In the beginning of this article I mentioned my concern about Brandy. As soon as I got Brandy home from the vet, I sprayed DAP spray where she would be resting and I put the CD’s into the player. I was amazed at how well she responded to the spray and the music after only a half hour had gone by. She was able to relax more with the music than she did without it. Harley, my Border Collie fell asleep! I was so impressed by the results that I had to write about it in this month’s newsletter. I will discuss the DAP spray next month.
Look at the world from your dog’s point of view and recognize that the same environment that affects our dogs affect us too. Improve the quality of life for your entire family. Remove yourself from the noise and sensory overload whenever possible. You won’t regret it.
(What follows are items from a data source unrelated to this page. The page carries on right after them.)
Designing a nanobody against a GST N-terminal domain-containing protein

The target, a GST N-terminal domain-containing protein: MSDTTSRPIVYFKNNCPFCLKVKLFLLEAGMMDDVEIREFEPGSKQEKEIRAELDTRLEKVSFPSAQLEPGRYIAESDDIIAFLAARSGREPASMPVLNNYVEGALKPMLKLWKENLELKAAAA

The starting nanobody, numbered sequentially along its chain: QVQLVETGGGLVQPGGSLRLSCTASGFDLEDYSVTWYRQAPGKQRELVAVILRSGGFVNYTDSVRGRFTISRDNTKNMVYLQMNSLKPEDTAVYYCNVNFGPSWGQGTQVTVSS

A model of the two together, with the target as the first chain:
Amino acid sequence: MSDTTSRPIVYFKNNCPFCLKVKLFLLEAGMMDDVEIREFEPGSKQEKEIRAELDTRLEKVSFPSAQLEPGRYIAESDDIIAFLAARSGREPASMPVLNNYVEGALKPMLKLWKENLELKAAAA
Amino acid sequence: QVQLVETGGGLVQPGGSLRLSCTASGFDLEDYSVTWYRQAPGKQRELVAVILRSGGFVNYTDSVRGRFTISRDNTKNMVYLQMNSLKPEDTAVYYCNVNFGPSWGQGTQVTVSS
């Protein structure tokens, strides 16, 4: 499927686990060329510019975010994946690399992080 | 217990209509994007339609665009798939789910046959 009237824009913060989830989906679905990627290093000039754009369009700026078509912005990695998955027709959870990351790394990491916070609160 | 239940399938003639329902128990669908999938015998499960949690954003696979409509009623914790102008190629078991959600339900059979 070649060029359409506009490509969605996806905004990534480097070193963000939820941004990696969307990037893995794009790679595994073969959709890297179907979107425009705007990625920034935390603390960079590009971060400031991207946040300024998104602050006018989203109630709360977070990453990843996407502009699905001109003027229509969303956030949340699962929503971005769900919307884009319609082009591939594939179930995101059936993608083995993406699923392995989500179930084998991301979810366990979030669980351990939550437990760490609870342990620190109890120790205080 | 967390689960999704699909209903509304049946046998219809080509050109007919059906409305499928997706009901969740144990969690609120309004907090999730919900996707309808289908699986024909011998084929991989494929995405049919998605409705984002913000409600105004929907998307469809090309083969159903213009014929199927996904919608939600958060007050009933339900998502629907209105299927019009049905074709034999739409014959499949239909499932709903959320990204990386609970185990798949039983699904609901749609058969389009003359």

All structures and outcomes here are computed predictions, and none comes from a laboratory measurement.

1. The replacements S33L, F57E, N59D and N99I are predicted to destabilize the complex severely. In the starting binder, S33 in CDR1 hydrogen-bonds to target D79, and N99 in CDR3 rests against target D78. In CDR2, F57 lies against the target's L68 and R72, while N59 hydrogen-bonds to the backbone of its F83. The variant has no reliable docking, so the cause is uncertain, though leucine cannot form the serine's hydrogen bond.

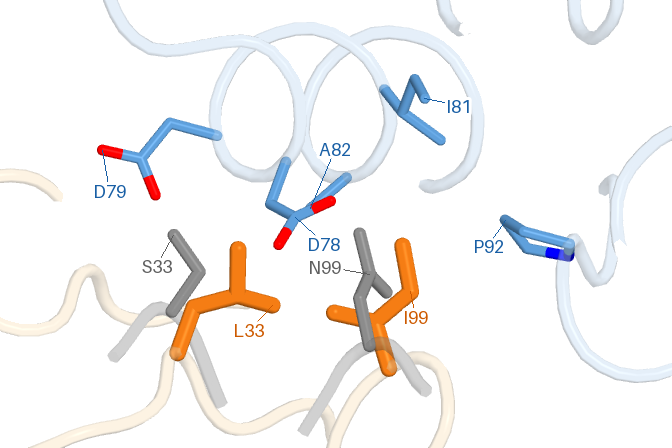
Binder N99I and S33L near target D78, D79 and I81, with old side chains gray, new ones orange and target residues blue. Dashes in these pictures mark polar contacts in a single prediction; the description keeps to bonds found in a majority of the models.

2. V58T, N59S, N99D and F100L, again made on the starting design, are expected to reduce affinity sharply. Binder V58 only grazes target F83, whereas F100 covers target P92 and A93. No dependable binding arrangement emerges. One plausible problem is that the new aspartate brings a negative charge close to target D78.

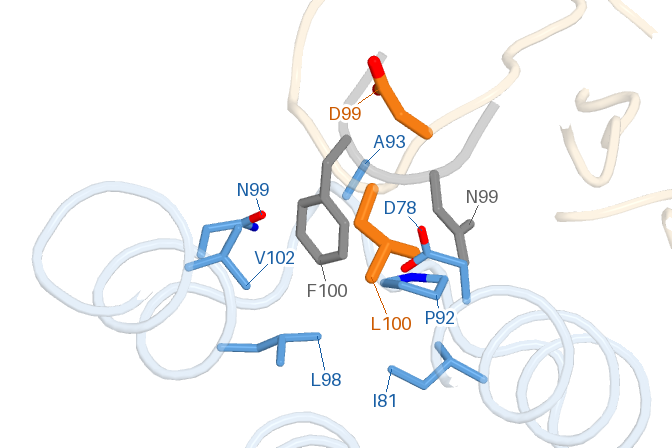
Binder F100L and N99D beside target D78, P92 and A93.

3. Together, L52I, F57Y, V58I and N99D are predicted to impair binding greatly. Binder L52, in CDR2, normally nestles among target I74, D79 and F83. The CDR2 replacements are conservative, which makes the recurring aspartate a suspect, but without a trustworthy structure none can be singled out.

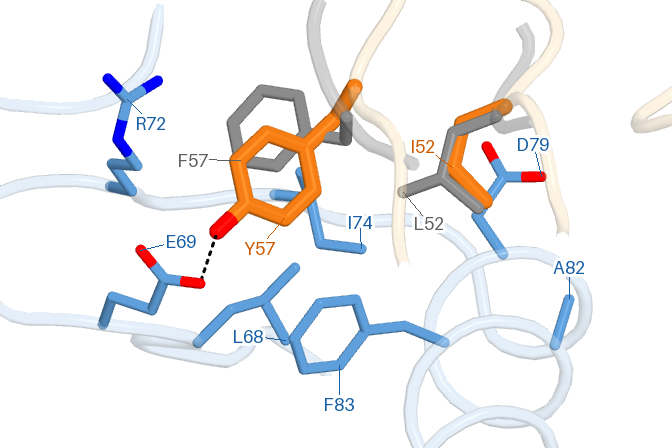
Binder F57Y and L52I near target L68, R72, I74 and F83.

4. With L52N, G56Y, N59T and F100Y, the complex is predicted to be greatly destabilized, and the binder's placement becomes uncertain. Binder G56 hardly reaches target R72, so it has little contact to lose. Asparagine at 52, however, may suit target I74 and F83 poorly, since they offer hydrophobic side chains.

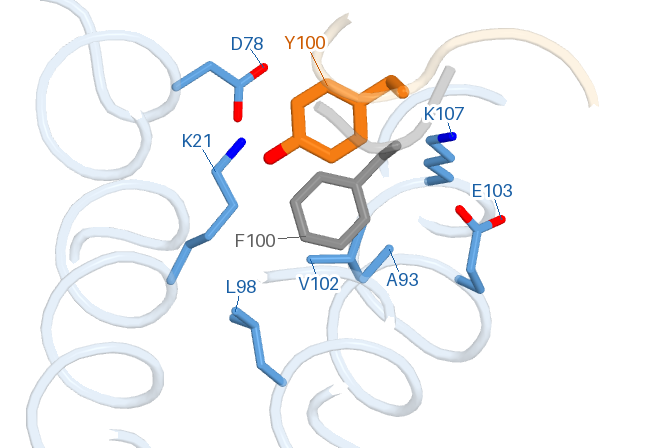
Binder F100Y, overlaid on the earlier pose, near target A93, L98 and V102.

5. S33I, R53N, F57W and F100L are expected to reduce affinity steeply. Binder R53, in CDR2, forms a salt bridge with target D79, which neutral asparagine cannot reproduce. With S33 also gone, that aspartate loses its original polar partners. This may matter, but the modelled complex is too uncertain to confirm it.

Learn more about this topic at www.ThroughADogsEar.com.
Tips to Reduce Sound Inside the Home
- Keep the volume of the TV at a level where it can’t be heard in another room.
- Don’t play the radio and TV at the same time (this includes noisy video games)
- If you are not listening or watching the TV or radio, turn them off.
- Reduce the noise on sound producing appliances and phones. Turn the volume down if at all possible
- Instead of yelling from one room to the next, get up and go to the other room to speak to someone.
- Avoid slamming doors and clanging pots, pans and dishes.
- If those watching TV get overly enthusiastic, put your dog in another room
Humans hear sounds between 20-20,000Hz. Canines hear almost as low as a human’s lowest frequencies. They hear almost twice as high as human’s frequency varying from 40,000 – 55,000Hz depending on breed. Maybe this is why we have dogs with floppy ears? Malcolm Gamble, a British researcher and publisher of “Sound and Its Significance for Laboratory Animals” states, “Available data confirms that exposure to sound can stress animals, and the results could still be apparent several weeks later.” He continues with saying that several hormonal, blood and reproductive measurement are disturbed by sounds above 80 decibels (dB).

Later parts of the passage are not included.